Two tarsometatarsi were attributed to this species. Today, they are believed to represent another taxon, closer to the Malagasy turtle dove (Nesoenas picturata), and thus the name Rodrigues turtle dove also refers to the present species.

==Description==
It was a bird the size of a tambourine dove and colored slate grey. Leguat and his companions took a fancy to these tame and confiding birds and had several dozen birds attending their outdoor table at mealtime to wait for scraps; they were especially fond of melon seeds. In 1693, the bird was found foraging on the island, but nested only on offshore islets which the rats that had been introduced at some time in the 17th century had not yet reached.

==Behaviour==
Leguat described its behaviour as follows:

The pigeons here are somewhat less than ours and all of a slate colour, fat and good. They perch and build their nests upon trees; they are easily taken, being so tame, that we have had fifty about our table to pick up the melon seeds which we threw them, and they lik'd mightily. We took them when we pleas'd, and ty'd little rags to their thighs of several colours, that we might know them again if we let them loose. They never miss'd attending us at our meals, and we call'd them our chickens. They never built their nests in the Isle, but in the little islets that are near it. We suppos'd 'twas to avoid the persecution of rats, of which there are vast numbers in this Island...

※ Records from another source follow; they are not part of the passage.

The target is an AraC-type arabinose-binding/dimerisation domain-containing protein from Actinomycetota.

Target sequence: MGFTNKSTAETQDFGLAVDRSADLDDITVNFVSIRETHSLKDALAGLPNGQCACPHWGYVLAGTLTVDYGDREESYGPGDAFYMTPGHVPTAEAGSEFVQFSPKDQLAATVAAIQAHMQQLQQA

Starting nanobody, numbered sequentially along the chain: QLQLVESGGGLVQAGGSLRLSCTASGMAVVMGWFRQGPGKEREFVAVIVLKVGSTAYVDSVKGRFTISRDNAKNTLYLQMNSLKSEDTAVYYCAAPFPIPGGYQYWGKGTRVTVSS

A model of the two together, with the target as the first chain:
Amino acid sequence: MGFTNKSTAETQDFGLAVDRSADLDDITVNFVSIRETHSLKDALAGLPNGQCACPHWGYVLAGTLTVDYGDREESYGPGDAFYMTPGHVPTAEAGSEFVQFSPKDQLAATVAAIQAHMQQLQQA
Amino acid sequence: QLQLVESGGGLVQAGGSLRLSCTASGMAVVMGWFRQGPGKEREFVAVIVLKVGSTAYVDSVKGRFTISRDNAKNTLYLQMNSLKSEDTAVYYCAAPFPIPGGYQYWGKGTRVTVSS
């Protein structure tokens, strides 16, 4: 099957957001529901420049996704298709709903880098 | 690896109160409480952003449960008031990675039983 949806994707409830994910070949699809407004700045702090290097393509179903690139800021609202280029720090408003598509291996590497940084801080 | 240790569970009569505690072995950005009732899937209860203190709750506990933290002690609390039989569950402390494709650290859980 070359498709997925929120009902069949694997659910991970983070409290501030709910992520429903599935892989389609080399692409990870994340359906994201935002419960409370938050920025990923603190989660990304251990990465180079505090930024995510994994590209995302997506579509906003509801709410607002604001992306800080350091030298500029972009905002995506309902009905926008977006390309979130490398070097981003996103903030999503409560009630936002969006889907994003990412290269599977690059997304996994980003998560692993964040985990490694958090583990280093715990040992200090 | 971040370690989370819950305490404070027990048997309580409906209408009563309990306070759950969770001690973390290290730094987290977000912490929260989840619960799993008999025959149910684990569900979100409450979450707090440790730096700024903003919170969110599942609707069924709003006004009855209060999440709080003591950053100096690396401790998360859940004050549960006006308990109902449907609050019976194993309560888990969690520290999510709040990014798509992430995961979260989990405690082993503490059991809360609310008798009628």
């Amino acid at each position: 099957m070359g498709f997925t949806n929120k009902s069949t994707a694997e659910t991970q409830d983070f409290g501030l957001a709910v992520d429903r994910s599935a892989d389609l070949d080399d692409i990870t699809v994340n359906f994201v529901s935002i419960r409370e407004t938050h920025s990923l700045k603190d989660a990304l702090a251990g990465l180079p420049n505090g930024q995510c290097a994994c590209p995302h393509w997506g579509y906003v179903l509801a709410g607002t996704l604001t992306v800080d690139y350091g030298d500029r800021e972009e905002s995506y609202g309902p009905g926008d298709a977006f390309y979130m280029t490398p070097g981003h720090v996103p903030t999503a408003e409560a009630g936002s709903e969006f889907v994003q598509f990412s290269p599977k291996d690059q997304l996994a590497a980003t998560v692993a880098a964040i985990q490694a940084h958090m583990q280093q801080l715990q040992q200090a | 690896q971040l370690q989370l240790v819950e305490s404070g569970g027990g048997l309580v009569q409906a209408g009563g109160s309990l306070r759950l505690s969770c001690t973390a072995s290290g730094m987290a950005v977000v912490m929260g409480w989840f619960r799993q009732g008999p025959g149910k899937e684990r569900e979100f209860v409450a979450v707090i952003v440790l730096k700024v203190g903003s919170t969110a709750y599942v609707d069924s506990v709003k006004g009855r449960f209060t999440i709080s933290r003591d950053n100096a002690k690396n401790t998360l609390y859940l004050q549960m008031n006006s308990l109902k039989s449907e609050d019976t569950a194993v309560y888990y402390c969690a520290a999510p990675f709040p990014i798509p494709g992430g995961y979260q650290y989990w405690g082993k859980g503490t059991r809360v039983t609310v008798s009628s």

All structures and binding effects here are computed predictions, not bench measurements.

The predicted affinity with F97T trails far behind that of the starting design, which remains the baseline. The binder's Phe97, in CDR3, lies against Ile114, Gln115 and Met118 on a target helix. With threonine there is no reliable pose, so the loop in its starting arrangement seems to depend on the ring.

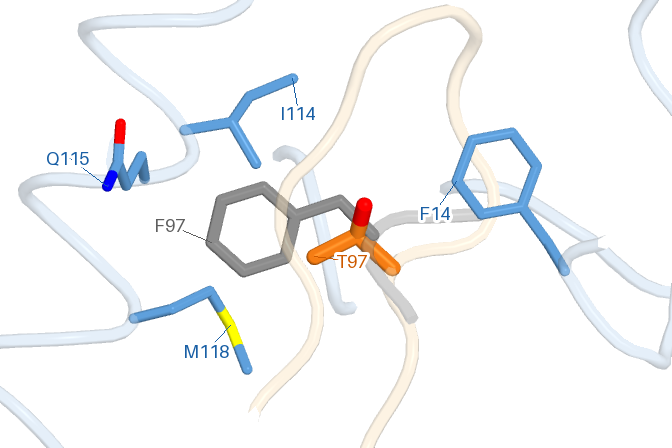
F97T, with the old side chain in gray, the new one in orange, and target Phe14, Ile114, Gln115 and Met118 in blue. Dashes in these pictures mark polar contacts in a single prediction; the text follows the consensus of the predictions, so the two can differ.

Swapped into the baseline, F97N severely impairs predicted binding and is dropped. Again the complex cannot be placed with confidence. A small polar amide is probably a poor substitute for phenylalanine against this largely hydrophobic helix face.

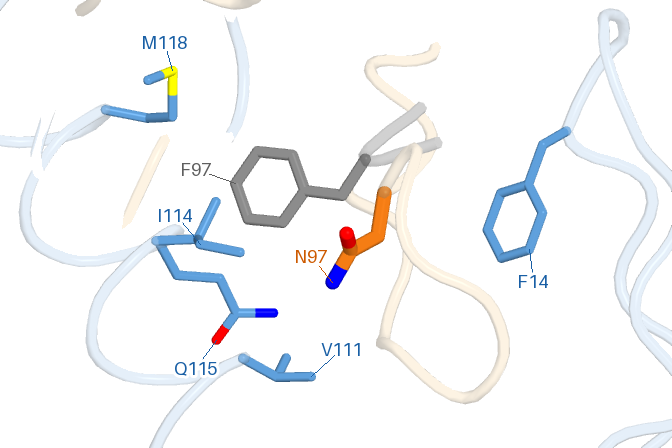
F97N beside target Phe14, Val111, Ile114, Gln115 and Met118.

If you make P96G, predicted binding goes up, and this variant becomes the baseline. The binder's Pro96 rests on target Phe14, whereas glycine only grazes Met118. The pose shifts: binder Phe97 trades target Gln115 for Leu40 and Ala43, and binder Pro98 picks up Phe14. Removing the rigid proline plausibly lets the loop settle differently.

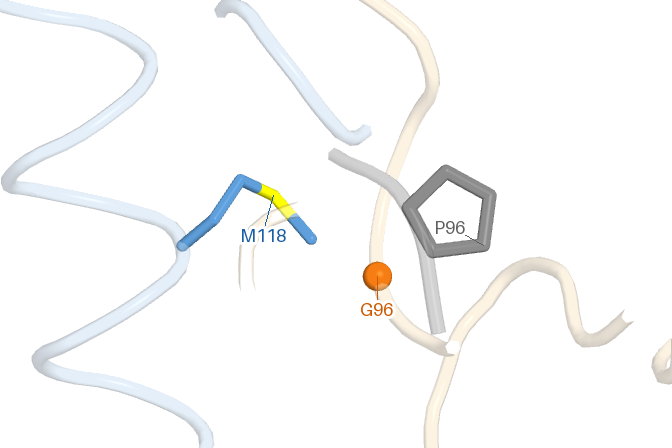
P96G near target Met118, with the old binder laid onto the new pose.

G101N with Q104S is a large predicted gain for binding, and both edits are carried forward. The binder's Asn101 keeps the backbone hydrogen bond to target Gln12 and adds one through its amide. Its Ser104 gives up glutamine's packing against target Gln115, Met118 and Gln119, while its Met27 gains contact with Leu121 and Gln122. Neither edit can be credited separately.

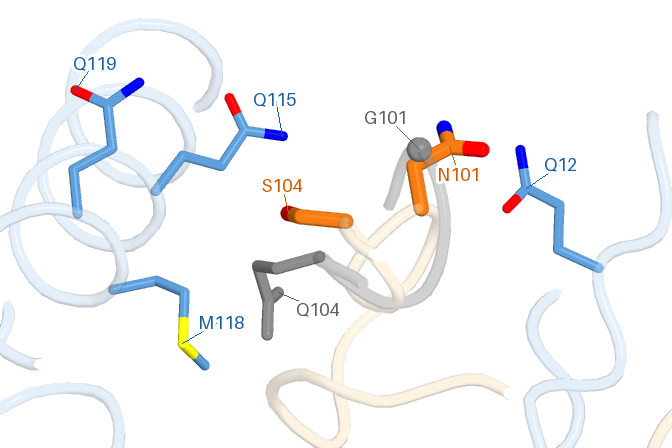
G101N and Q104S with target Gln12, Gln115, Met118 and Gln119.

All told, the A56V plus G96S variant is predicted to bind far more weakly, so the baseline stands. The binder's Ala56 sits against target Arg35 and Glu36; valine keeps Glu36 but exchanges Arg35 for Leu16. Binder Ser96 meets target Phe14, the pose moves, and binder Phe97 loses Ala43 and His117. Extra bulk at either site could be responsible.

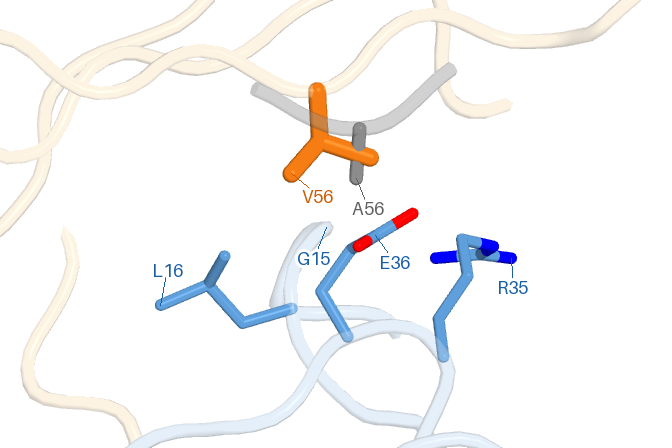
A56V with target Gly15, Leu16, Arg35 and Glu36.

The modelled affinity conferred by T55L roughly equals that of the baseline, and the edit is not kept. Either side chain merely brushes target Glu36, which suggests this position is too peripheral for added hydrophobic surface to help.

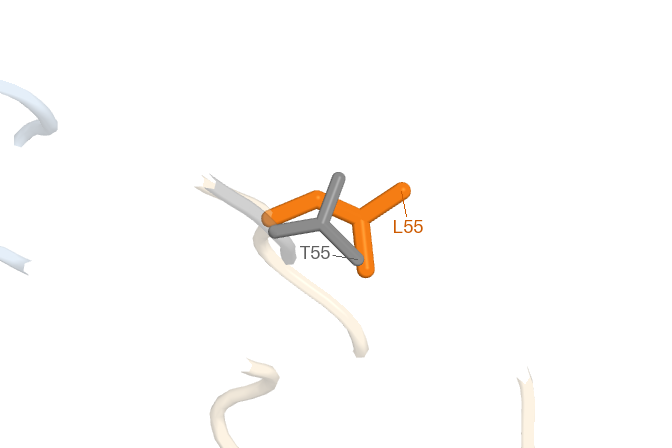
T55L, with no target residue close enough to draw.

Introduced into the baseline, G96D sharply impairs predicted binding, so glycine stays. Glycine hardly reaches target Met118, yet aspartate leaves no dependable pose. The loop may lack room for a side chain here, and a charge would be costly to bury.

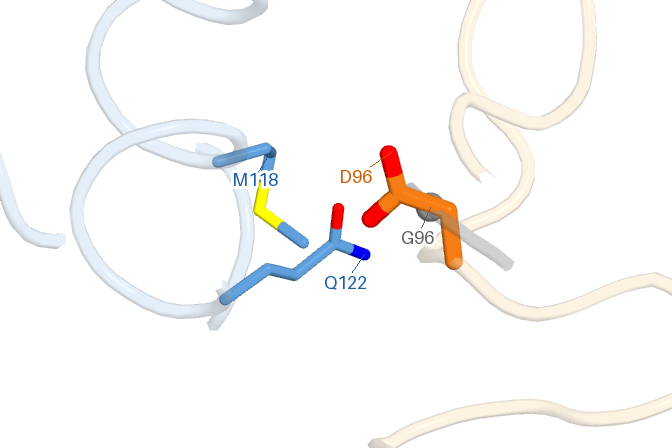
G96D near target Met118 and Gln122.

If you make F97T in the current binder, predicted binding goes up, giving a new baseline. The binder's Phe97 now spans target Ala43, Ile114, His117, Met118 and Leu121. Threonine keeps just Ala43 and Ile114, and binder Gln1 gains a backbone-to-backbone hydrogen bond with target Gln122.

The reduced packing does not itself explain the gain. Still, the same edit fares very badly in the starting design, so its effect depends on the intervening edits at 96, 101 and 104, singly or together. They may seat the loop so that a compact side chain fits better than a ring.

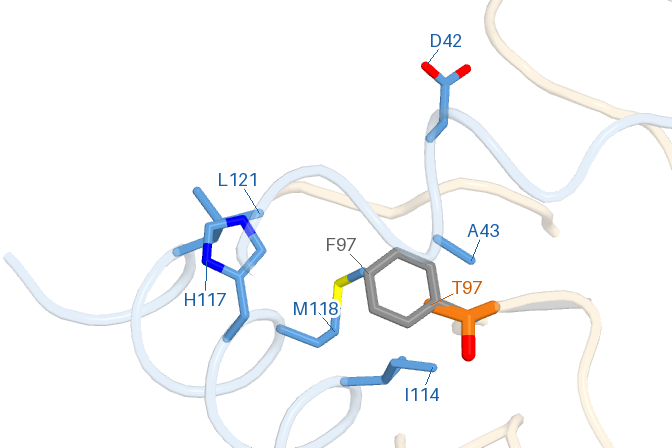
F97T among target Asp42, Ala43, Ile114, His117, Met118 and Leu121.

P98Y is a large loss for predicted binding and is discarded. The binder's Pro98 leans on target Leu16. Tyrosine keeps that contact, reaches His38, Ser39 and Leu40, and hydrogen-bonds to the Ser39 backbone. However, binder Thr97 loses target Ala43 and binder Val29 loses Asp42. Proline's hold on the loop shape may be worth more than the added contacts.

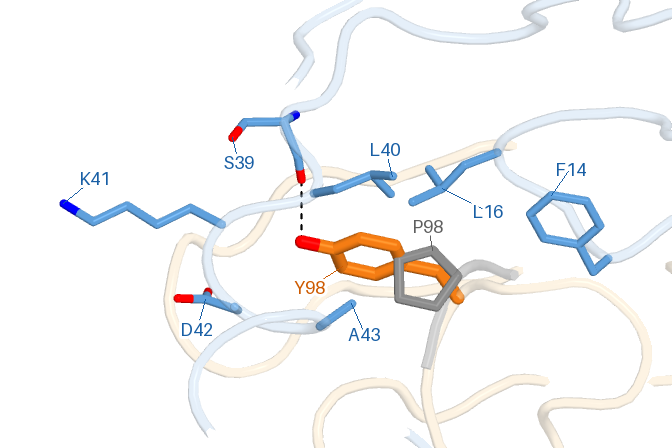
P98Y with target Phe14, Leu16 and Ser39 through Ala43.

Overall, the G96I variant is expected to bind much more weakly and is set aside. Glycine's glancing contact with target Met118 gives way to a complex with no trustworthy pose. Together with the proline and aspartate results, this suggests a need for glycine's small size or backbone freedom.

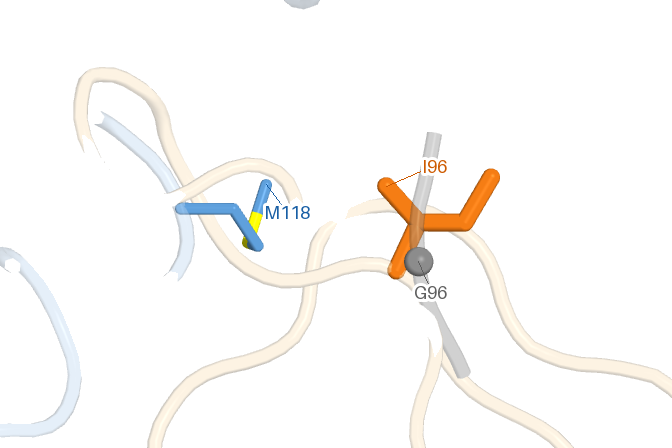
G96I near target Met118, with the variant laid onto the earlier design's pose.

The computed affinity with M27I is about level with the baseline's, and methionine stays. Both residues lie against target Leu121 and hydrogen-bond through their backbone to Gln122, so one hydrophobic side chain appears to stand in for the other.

Tafforet described its behaviour as follows:

The turtle doves there [Rodrigues] are in great numbers, but on the mainland one sees very few, because they go to feed on the islets to the south, as do the parrots, and come to drink likewise on the mainland [Hume's translation].

==Extinction==
Tafforet's report is the last record of this species. It can be assumed to have gone extinct in the mid-18th century, when rats finally overran its nesting sites.